State how many lines of the entries below hold the word "Amino"; reply with nothing but the number.

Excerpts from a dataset
------

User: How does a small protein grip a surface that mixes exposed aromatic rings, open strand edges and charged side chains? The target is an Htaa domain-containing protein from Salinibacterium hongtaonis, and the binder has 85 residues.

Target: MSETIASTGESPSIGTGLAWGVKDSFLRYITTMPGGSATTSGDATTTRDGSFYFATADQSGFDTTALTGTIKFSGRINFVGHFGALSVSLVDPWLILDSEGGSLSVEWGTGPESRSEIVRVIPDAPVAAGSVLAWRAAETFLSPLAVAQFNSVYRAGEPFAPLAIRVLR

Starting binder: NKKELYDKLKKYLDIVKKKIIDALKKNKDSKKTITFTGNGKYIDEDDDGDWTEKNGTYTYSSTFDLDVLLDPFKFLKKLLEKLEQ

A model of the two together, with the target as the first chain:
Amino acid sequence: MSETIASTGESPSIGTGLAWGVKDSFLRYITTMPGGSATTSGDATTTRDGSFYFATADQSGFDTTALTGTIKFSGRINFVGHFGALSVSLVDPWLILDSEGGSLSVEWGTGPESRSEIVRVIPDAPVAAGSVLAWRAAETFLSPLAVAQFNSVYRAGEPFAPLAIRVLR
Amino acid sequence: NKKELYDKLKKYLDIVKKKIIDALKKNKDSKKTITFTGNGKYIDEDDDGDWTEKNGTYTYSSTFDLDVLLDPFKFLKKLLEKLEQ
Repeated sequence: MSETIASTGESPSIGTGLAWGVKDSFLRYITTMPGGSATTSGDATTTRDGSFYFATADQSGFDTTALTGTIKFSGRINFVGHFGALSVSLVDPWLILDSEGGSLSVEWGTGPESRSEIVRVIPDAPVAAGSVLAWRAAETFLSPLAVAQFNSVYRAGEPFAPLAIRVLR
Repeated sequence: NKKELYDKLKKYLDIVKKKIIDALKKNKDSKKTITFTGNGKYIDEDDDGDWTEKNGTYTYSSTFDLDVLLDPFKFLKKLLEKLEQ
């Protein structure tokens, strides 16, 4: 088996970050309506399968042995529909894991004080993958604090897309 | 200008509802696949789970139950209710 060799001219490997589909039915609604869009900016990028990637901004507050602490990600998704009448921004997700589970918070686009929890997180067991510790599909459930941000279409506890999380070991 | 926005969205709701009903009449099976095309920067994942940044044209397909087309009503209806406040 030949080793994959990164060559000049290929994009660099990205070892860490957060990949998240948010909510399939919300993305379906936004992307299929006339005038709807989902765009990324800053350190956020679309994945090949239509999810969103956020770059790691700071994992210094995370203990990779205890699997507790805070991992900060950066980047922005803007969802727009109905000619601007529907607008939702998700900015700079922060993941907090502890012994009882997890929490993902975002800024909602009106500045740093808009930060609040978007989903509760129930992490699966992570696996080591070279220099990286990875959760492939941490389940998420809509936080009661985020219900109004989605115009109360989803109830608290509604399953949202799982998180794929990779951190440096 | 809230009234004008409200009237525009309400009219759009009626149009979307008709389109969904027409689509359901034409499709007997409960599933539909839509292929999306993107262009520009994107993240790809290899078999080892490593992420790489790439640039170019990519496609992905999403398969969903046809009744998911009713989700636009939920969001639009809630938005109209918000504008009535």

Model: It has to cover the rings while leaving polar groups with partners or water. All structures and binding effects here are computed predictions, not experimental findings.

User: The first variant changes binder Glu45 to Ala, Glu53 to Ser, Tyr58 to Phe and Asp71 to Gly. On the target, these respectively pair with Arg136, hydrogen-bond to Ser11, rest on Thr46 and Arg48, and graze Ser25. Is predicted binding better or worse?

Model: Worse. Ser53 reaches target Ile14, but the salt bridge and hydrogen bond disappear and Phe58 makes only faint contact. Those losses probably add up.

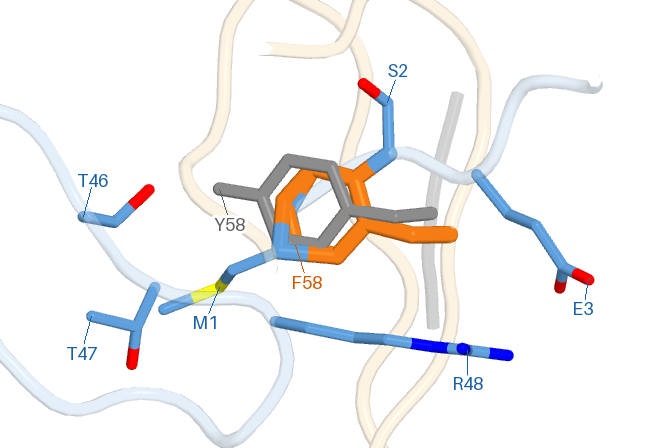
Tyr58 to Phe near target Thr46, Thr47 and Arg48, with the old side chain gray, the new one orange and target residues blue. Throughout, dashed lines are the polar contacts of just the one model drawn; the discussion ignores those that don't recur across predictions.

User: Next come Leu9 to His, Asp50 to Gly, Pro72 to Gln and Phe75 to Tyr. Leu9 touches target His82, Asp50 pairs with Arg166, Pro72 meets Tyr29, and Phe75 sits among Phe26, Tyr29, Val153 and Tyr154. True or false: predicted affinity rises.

------

Task output ::
2